Four Clark School Professors Named Distinguished University Professor

Four Clark School Professors Named Distinguished University Professor

In 2016, four of the 10 Distinguished University Professors named by the University of Maryland are Clark School professors.

Distinguished University Professor is an official title, and the highest academic honor that the University of Maryland confers upon a faculty member. It is reserved for a small number of exceptionally distinguished scholars.

Distinguished University Professors are selected from faculty who have been recognized nationally and internationally for the importance of their scholarly or creative achievements and who have demonstrated the breadth of interest characteristically encompassed by the traditional role of scholar, teacher, and public servant.

The Clark School's 2016 Distinguished University Professors are:

Mikhail Anisimov, professor of chemical and biomolecular engineering with a joint appointment in the Institute for Physical Science and Technology (IPST).

Anisimov's research interests are in mesoscopic and nanoscale thermodynamics, critical phenomena, and phase transitions in soft matter. 

William Bentley, Robert E. Fischell Distinguished Professor and Director of the Robert E. Fischell Institute for Biomedical Devices.

Bentley's research focuses on the development of molecular tools that facilitate the expression of biologically active proteins.

Rama Chellappa, Minta Martin Professor of Engineering and Chair of the Department of Electrical and Computer Engineering.

Chellappa's research includes signal and image processing, computer vision, pattern recognition, multi-dimension stochastic processes, statistical interference, image analysis, robust and secure biometrics, and artificial intelligence in computer vision. 

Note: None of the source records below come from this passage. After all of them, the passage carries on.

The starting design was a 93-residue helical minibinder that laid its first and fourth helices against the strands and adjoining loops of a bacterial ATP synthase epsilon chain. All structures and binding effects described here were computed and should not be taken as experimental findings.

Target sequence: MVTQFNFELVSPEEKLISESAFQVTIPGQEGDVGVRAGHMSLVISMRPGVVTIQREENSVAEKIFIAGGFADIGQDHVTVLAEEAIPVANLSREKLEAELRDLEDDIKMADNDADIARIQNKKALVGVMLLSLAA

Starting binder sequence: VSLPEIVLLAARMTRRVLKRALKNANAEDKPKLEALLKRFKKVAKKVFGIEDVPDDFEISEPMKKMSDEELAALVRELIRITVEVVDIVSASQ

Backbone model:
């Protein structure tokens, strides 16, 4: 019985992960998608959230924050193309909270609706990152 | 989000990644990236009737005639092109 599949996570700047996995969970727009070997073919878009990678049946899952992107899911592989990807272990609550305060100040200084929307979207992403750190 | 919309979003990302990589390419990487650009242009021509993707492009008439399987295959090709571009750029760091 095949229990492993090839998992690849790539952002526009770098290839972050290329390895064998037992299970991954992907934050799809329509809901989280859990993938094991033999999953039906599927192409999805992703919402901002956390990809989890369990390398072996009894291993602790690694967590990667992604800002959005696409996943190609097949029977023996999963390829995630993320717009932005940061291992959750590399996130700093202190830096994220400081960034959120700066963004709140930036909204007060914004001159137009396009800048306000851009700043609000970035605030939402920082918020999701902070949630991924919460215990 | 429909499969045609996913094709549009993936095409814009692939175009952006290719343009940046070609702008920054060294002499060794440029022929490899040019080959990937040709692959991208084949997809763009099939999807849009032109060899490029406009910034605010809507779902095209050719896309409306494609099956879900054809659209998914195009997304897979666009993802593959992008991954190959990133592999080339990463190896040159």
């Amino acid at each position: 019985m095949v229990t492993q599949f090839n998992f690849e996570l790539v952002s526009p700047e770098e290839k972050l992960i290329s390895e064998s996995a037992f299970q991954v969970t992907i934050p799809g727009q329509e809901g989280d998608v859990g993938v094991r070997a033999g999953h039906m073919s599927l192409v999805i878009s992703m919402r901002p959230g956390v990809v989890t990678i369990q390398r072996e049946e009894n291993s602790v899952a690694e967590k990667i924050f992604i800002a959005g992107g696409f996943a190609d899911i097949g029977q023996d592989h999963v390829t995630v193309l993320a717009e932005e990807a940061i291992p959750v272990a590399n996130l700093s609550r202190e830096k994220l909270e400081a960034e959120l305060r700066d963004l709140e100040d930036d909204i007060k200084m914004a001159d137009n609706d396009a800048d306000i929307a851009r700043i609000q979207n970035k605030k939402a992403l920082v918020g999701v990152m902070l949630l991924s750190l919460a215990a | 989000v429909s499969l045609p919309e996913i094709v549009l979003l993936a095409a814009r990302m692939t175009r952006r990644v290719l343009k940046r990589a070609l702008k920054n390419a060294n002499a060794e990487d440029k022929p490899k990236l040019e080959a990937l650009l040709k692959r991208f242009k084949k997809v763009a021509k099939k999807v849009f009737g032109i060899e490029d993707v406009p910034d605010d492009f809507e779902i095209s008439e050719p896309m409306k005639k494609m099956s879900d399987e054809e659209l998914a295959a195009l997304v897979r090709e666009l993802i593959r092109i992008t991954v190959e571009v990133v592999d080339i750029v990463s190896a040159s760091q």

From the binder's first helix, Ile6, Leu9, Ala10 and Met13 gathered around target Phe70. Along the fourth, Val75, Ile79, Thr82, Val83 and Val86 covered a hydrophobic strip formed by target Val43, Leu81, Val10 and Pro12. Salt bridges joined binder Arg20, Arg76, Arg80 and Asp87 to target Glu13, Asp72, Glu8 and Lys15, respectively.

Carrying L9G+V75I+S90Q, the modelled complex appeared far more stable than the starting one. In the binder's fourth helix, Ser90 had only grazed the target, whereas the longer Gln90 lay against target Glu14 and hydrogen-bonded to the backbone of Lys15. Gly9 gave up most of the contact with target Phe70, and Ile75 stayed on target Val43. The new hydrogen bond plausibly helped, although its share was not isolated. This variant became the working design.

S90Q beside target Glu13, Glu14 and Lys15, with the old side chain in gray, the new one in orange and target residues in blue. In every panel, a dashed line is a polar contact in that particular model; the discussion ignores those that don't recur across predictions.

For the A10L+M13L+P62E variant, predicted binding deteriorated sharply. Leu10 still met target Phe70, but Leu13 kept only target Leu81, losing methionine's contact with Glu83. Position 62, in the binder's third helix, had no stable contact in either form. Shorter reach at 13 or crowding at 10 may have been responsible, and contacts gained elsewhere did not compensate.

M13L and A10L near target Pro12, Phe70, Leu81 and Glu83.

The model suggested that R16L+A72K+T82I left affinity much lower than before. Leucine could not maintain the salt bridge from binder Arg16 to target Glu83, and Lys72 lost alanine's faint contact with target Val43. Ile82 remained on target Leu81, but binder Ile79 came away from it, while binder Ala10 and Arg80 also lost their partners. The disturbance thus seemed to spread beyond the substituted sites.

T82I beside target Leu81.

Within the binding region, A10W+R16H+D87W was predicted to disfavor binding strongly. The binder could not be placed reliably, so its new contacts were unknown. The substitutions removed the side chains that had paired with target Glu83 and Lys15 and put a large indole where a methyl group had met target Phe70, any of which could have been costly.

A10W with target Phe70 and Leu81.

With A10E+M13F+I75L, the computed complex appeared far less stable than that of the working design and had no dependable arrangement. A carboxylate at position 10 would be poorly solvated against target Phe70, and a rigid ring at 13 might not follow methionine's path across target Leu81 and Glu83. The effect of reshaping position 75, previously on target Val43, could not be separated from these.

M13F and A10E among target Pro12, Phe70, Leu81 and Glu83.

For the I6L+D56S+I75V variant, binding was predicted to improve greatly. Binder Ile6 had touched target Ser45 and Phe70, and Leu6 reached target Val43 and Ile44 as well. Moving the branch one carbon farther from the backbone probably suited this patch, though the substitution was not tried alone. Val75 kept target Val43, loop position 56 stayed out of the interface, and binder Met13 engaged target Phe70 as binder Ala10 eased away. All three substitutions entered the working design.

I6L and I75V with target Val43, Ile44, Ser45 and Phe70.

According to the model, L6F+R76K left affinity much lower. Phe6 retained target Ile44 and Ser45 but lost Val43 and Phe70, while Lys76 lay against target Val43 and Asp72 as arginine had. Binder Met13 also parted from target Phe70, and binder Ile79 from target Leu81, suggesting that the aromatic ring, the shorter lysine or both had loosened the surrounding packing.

Gary Rubloff, Minta Martin Professor of Engineering, Director of the Maryland NanoCenter, and Director of the Nanostructures for Electrical Energy Storage Research Center with a joint appointment in the Institute for Systems Research (ISR).

Rubloff's research has included solid state physics, surface physics and chemistry, interfaces, semiconductor materials and processing science and technology, process diagnostics and modeling, manufacturing science, combinatorial materials science, biomaterials, and bioMEMS.

Congratulations to these outstanding Clark School faculty!